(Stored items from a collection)

○ ○ ○ ○ ○

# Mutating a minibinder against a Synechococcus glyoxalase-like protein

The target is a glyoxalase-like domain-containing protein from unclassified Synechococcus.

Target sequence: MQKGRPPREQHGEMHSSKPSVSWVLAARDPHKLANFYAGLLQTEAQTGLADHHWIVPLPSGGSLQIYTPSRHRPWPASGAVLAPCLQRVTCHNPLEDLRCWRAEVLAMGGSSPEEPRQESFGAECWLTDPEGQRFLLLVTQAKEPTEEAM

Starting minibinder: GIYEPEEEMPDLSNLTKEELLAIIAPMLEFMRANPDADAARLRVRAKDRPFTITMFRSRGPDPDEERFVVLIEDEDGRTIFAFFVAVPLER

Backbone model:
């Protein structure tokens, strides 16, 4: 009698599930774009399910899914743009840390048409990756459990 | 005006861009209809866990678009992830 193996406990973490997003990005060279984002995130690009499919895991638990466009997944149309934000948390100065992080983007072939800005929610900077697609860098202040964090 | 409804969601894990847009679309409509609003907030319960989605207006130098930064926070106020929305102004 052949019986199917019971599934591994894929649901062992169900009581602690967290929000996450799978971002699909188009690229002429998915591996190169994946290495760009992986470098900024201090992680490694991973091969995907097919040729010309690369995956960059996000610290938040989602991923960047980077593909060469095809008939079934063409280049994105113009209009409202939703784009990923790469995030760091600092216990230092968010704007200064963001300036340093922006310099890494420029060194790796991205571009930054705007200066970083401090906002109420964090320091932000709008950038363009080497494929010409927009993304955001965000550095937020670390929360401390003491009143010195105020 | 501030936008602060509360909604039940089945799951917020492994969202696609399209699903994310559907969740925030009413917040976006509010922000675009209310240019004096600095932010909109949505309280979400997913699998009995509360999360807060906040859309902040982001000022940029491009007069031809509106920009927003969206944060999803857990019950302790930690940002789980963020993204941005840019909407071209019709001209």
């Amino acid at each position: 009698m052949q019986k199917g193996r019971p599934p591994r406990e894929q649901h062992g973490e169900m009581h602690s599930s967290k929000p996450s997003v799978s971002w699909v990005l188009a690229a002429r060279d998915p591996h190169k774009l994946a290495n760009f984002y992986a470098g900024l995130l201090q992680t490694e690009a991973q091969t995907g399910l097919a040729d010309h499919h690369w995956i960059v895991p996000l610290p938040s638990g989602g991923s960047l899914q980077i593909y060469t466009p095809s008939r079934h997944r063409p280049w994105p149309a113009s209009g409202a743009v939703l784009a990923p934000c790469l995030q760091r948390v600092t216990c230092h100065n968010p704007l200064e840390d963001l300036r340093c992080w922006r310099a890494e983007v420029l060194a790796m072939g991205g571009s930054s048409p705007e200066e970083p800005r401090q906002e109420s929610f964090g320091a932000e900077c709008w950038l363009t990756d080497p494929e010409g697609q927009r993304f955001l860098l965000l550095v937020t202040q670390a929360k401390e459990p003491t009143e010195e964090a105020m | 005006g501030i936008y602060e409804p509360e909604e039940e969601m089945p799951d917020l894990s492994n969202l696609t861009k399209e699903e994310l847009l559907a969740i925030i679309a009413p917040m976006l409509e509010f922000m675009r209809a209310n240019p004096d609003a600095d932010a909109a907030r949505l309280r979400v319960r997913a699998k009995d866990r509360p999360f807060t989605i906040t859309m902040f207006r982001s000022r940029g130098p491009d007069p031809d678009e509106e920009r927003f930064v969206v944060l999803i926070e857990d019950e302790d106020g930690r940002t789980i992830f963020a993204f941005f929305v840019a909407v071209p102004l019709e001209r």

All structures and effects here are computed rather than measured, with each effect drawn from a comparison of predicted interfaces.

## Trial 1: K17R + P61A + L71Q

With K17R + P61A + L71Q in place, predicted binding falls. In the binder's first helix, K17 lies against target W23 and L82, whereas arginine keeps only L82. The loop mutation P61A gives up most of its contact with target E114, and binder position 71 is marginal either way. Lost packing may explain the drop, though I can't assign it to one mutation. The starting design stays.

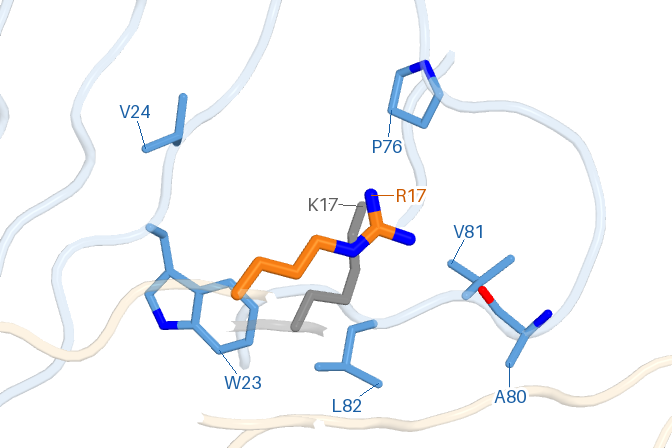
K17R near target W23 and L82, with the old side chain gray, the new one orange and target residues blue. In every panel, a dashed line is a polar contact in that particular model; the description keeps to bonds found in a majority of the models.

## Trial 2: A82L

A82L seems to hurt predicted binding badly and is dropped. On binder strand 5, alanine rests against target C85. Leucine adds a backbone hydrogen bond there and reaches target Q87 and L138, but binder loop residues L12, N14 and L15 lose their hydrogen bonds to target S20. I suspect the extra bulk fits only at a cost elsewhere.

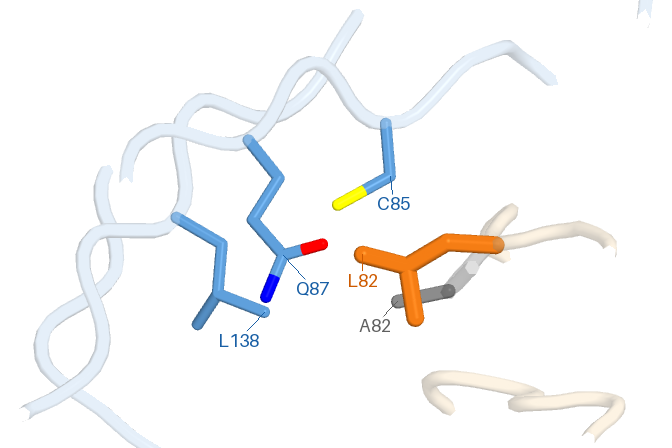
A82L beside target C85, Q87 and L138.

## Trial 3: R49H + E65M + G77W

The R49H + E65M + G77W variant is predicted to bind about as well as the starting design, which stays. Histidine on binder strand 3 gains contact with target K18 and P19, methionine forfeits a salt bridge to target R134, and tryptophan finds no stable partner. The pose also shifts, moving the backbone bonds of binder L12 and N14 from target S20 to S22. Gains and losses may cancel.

○ ○ ○ ○ ○

# [ABOUT THIS TASK]
Your copy should consist solely of the lines from the line containing "A82L seems to" through the last line of the records above, reproduced exactly, with the pictures left out.

# [TASK RESULT]
A82L seems to hurt predicted binding badly and is dropped. On binder strand 5, alanine rests against target C85. Leucine adds a backbone hydrogen bond there and reaches target Q87 and L138, but binder loop residues L12, N14 and L15 lose their hydrogen bonds to target S20. I suspect the extra bulk fits only at a cost elsewhere.

A82L beside target C85, Q87 and L138.

## Trial 3: R49H + E65M + G77W

The R49H + E65M + G77W variant is predicted to bind about as well as the starting design, which stays. Histidine on binder strand 3 gains contact with target K18 and P19, methionine forfeits a salt bridge to target R134, and tryptophan finds no stable partner. The pose also shifts, moving the backbone bonds of binder L12 and N14 from target S20 to S22. Gains and losses may cancel.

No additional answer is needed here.